Companionship wasn’t the only thing Passion risked over the years. Admitting that she had unprotected sex with clients “the majority of the time”, she declares that had she started off in the age of HIV she would almost certainly be infected. Contracting a sexually transmitted infection was the jolt to behaviour change.
“Persons at the clinic talked to me and my peers talked to me about condoms and I said ‘look, I don’t want this thing to happen again’,” she explains. Men frequently offer more money for unprotected sex. These days she does not budge from her safe sex stance. But she admits it isn’t easy: “No matter how bad things are I say if you don’t have a condom I won’t have sex. At times it was really hard to say no because of circumstances. Sometimes you have bills to pay the next day and you keep thinking ‘Oh my God! What will happen?’ But no matter how hard it is you have to stand firm because of HIV.”
Now she’s had enough.
“I really want to get off the streets,” she says softly. “I know I have to stop this job and I’m trying a lot of stuff but I haven’t really come up with anything positive as yet. If I can get help from somewhere I can form an organisation to take care of these young girls having sex for money.”
That’s Passion’s dream. Her dedication and maternal instinct make it seem attainable. Already she works with Artistes in Support, a Guyanese NGO that uses street theatre to take messages on HIV, relationships and safety to sex workers. The drama happens right there on the corner while the ladies and gents of the night wait to turn a trick. She has a particular interest in helping young women with the will to exit the sex industry.
“There is hope for them. At the time I turned to commercial sex work if there was any other alternative I would have taken it. Usually I talk with the girls. I ask ‘why are you doing this work? You so pretty.’ I talk about the risks. Most of them would open up to me at the end of the conversation and say ‘I don’t really want to do this’.”
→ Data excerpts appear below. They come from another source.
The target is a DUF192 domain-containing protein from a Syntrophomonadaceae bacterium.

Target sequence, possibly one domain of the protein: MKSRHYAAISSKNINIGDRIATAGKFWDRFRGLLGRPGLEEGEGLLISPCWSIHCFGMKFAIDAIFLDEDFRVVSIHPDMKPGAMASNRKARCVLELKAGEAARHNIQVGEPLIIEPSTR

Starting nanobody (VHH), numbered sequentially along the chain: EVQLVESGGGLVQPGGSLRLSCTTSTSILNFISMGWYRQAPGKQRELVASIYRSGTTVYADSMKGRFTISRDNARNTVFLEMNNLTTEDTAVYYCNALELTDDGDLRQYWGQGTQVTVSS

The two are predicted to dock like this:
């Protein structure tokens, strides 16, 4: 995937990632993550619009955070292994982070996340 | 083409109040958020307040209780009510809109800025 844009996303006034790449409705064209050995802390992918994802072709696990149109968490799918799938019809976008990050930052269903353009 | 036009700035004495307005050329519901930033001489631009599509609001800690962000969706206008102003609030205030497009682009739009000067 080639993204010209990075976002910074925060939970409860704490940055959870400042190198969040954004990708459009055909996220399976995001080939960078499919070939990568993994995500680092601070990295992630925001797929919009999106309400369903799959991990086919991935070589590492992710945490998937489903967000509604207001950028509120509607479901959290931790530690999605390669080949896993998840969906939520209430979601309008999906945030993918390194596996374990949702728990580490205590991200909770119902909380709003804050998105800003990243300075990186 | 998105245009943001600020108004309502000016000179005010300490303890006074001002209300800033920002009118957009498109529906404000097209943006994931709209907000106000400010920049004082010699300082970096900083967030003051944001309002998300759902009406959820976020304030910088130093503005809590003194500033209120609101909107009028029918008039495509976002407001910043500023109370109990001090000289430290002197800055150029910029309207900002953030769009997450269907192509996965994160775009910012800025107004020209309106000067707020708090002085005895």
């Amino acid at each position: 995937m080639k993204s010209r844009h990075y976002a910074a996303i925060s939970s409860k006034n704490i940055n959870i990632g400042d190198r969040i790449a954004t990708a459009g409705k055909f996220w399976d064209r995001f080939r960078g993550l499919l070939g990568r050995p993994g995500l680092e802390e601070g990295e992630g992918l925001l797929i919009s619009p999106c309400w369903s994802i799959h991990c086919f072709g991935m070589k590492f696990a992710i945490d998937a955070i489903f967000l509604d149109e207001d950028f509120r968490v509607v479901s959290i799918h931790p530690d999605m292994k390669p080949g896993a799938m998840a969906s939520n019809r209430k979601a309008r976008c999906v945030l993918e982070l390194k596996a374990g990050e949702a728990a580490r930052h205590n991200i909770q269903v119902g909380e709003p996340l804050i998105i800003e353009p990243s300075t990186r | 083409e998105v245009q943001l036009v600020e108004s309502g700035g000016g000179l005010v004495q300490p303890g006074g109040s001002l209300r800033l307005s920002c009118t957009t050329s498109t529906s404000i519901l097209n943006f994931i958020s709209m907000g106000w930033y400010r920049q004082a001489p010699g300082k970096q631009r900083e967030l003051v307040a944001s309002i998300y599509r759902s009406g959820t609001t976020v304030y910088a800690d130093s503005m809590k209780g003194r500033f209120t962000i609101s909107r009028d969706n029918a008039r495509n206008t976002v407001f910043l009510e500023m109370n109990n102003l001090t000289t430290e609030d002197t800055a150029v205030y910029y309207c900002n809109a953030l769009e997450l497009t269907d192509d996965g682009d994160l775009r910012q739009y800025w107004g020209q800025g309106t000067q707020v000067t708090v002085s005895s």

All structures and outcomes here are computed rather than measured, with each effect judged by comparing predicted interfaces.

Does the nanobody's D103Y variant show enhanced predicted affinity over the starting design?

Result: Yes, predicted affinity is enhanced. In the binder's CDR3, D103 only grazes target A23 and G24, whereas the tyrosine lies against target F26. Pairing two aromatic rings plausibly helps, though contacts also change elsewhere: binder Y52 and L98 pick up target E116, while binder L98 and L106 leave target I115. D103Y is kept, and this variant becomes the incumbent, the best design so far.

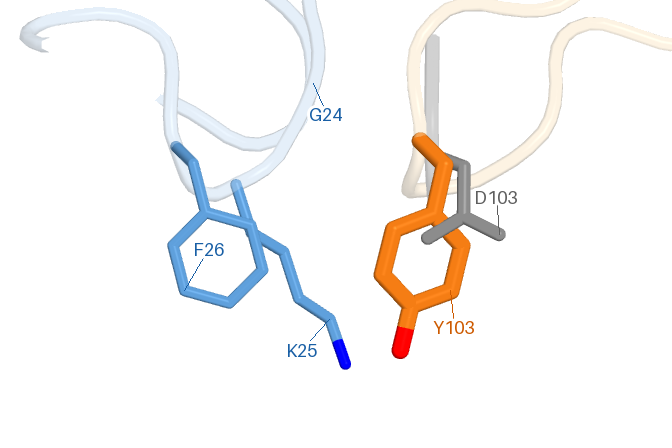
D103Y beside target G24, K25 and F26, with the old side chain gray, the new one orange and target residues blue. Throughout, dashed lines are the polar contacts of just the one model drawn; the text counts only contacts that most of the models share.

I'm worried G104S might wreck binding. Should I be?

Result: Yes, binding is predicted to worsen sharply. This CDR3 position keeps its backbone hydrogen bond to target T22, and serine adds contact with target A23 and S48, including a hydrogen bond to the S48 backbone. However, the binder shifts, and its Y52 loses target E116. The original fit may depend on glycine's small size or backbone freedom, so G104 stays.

That’s the kind of exchange she had four years ago with two teens. One explained that her parents separated and her mother could no longer afford to educate her. She was selling sex to stay in school.
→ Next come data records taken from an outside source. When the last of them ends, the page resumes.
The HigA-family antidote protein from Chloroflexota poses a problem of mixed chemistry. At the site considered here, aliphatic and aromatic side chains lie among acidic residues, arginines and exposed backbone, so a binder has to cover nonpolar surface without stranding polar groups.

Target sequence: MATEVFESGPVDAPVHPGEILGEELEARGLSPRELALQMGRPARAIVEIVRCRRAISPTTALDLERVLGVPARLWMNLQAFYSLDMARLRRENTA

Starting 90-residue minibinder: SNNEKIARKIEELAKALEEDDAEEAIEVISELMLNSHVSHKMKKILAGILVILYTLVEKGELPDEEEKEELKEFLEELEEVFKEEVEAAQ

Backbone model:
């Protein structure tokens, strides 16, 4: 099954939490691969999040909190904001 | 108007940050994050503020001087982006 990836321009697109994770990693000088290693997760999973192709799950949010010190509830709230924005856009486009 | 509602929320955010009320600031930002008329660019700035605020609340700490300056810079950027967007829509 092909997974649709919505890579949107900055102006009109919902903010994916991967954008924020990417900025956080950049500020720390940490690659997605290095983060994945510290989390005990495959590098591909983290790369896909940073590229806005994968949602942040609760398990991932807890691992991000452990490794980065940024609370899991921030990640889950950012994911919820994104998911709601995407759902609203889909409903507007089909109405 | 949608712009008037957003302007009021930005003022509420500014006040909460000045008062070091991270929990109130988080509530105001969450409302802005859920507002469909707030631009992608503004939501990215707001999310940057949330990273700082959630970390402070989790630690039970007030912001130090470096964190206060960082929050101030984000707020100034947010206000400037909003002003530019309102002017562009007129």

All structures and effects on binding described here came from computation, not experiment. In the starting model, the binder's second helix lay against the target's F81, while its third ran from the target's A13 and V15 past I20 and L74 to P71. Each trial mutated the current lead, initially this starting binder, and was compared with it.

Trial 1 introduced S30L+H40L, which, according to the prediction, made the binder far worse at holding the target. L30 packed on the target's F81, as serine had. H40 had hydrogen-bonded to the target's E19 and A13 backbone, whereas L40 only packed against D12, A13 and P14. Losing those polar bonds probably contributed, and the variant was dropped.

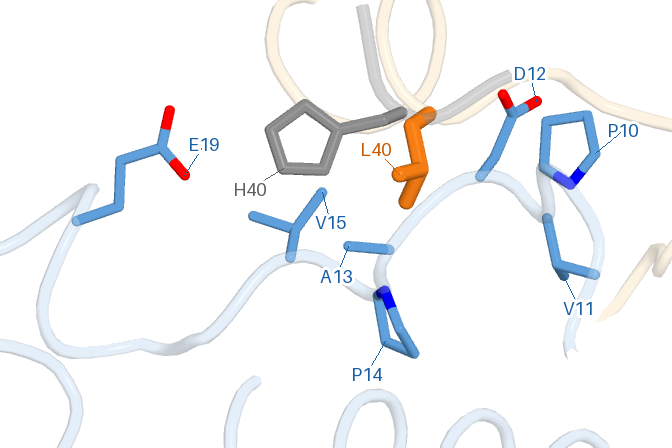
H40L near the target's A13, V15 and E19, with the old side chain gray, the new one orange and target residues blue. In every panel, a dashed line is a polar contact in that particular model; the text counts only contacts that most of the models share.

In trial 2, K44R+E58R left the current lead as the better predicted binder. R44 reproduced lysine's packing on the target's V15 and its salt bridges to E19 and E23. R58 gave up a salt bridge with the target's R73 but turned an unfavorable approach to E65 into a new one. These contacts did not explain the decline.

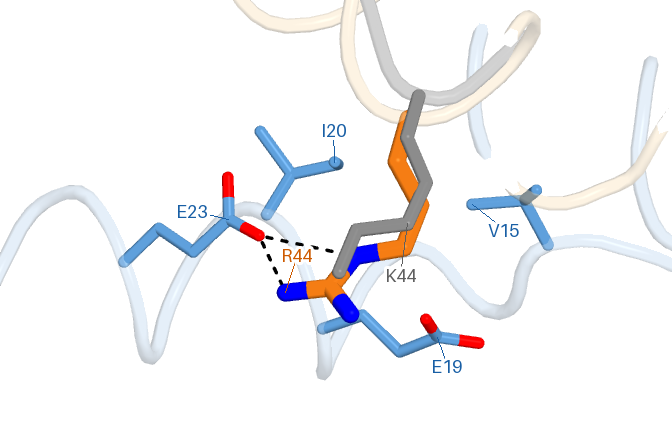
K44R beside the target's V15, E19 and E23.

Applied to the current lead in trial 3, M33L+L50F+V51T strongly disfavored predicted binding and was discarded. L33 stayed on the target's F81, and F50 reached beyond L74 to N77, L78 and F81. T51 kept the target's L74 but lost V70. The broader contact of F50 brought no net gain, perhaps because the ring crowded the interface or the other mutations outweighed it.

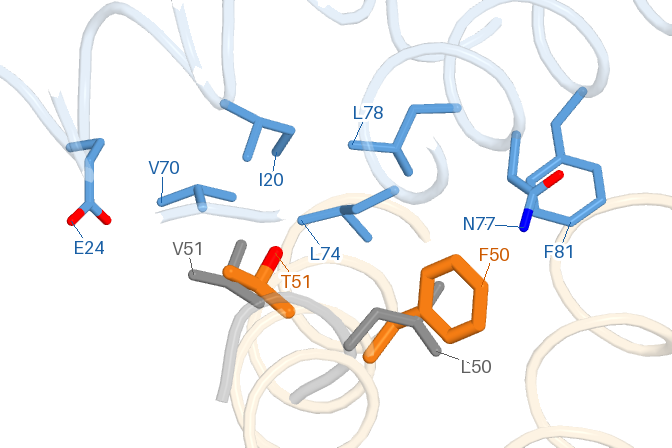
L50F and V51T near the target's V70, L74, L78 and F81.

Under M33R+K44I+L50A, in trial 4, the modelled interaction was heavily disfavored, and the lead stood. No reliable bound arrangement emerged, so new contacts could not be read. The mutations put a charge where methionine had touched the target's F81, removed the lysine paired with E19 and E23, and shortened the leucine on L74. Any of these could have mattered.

“She brought back my whole childhood memory,” Passion says. Against the wishes and opinions of relatives and neighbours, Passion brought the two girls into her home. One is now enrolled in a private secondary school. The other earned seven CXC passes last year and wants to be a teacher.
“I did that with the love in my heart,” Passion says. “I keep telling her I don’t want her to repay me. My peers would say ‘why you taking other people’s burden when you’ve got your own children. But I know why I am doing it.”